§ **DATA SECTION**

◆ ◆ ◆ ◆ ◆ ◆ ◆

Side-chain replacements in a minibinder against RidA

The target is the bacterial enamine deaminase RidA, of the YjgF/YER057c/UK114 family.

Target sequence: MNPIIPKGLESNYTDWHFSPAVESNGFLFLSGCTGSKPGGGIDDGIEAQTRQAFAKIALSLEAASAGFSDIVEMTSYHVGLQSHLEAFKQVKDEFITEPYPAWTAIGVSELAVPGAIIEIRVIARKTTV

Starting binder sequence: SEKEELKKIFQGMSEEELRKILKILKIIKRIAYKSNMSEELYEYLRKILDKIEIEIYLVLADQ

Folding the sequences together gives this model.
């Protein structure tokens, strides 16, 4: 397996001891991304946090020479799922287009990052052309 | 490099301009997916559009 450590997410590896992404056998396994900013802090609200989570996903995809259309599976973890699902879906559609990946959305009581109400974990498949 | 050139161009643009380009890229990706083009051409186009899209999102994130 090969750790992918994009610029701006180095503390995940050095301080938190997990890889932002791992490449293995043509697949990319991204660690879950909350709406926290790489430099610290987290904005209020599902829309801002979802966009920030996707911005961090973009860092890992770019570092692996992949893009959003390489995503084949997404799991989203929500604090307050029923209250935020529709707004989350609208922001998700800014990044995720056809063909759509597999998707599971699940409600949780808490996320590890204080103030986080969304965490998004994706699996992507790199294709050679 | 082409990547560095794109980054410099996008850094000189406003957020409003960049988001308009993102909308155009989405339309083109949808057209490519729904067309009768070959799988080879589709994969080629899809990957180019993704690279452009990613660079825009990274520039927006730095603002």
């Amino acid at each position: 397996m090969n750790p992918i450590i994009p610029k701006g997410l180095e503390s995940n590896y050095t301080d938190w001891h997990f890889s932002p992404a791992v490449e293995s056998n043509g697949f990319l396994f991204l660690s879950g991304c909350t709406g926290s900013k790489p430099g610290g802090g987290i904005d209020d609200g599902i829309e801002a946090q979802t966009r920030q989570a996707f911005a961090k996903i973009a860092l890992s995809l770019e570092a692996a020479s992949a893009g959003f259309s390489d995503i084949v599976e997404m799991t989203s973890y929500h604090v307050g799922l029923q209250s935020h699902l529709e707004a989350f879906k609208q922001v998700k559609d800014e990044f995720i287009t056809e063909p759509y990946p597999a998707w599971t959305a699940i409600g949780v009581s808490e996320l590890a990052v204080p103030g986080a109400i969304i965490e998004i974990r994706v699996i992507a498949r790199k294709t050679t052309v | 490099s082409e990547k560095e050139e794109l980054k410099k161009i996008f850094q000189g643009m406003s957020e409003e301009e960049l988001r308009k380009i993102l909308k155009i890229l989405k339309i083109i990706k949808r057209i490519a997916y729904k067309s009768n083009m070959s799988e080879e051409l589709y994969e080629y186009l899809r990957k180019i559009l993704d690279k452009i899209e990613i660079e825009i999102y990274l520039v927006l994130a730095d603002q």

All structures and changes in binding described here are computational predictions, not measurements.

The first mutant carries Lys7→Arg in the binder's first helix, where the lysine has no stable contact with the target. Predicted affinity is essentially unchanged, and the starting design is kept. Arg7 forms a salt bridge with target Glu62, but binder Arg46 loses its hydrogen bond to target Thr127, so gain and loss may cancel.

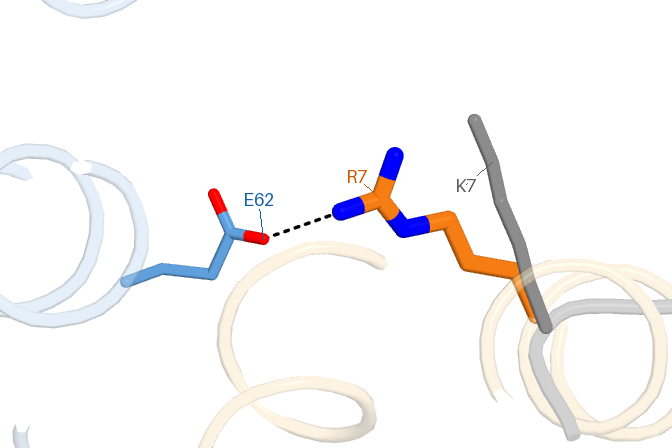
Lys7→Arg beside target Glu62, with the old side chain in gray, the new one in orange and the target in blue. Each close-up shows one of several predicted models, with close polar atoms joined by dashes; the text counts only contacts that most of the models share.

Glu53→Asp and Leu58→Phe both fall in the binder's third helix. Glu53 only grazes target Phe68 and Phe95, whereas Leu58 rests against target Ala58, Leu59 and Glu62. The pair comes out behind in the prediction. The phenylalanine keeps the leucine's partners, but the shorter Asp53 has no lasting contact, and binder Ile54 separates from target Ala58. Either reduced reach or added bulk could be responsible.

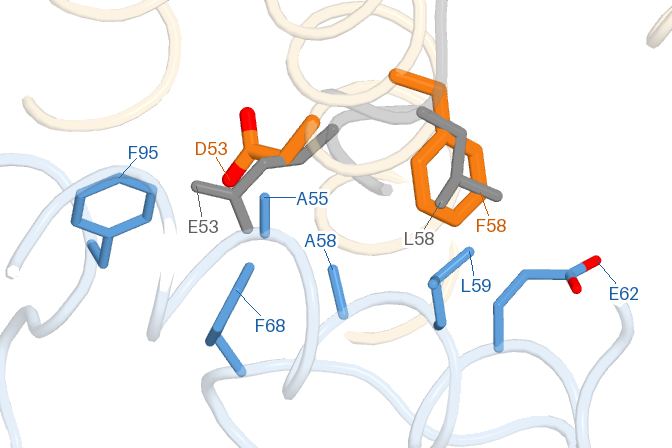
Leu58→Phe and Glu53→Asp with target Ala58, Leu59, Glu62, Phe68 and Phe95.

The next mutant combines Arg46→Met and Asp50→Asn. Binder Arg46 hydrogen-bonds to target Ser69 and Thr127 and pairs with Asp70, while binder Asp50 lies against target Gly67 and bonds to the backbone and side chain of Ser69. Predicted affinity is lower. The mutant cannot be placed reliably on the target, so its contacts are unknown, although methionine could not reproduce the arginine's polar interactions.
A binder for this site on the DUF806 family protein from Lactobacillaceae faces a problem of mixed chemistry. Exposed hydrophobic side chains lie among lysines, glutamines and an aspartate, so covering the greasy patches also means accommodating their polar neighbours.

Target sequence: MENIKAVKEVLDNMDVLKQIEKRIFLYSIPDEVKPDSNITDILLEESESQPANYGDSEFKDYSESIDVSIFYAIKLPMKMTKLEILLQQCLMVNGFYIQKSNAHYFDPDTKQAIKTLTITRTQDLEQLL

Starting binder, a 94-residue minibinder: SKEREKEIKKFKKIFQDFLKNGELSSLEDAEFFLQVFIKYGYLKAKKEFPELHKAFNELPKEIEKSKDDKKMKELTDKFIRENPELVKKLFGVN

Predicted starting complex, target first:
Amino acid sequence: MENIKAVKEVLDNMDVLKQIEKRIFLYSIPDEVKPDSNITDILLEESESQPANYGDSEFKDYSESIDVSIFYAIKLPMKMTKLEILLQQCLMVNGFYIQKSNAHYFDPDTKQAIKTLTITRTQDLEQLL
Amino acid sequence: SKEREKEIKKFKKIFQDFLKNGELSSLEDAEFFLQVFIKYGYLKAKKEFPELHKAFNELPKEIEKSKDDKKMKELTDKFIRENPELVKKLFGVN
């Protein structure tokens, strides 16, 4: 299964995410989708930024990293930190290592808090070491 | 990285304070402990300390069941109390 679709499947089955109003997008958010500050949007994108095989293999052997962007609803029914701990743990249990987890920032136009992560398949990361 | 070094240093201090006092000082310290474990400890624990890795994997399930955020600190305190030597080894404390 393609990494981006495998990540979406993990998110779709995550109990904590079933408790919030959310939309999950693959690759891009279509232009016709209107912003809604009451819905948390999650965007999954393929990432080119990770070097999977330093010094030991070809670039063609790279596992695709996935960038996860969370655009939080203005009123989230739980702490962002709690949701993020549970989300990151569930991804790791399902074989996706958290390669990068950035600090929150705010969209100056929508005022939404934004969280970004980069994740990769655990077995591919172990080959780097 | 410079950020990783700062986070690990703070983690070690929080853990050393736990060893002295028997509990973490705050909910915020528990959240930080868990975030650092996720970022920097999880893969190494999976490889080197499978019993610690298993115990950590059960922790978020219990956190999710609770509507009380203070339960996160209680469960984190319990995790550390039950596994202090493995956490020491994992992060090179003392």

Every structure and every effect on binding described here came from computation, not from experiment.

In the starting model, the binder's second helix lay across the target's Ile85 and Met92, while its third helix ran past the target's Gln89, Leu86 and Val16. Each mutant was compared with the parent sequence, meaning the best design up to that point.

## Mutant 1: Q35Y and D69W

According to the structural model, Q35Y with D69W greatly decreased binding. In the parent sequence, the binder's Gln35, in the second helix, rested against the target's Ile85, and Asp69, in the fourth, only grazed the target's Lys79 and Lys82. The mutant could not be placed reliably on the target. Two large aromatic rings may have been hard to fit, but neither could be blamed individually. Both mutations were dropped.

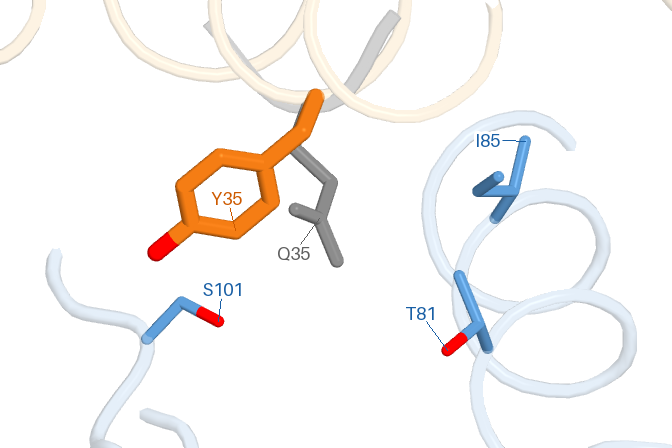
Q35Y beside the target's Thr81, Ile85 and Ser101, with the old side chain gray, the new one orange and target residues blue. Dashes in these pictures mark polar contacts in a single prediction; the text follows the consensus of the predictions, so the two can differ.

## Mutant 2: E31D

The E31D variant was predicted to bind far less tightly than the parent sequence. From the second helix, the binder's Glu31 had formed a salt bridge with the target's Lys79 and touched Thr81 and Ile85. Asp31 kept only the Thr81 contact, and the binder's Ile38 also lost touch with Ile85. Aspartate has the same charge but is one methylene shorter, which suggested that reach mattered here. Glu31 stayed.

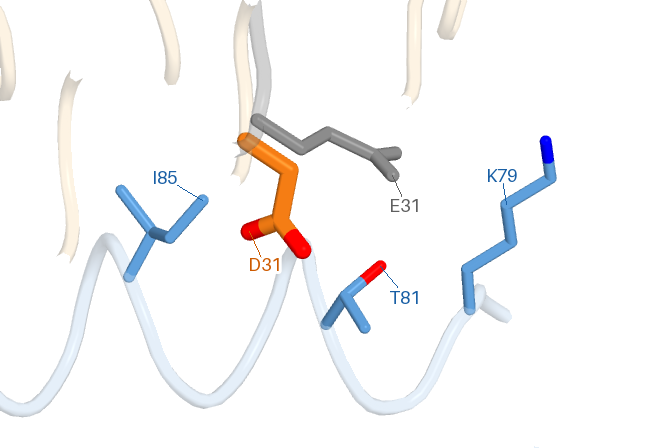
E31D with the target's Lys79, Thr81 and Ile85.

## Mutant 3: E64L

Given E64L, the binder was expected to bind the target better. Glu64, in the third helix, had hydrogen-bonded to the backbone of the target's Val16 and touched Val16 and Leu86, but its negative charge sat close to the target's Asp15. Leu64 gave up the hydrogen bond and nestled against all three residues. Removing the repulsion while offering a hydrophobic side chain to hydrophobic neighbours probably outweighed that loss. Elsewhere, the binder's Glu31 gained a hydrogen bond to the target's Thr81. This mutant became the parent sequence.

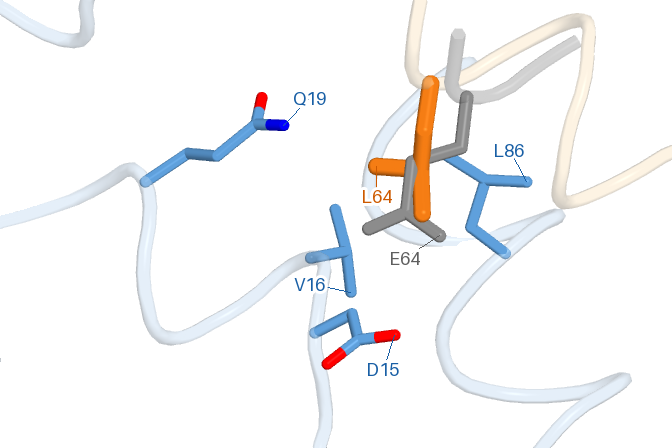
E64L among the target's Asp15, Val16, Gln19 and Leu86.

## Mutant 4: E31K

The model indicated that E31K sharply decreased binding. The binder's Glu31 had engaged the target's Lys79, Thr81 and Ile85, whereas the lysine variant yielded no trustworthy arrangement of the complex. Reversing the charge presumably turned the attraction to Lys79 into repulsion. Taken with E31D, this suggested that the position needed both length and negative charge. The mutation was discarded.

◆ ◆ ◆ ◆ ◆ ◆ ◆

§ **YOUR INSTRUCTIONS**
The answer must be a single number: the count of lines above that contain the word "SKEREKEIKKFKKIFQDFLKNGELSSLEDAEFFLQVFIKYGYLKAKKEFPELHKAFNELPKEIEKSKDDKKMKELTDKFIRENPELVKKLFGVN".

§ **EXERCISE ANSWER**
2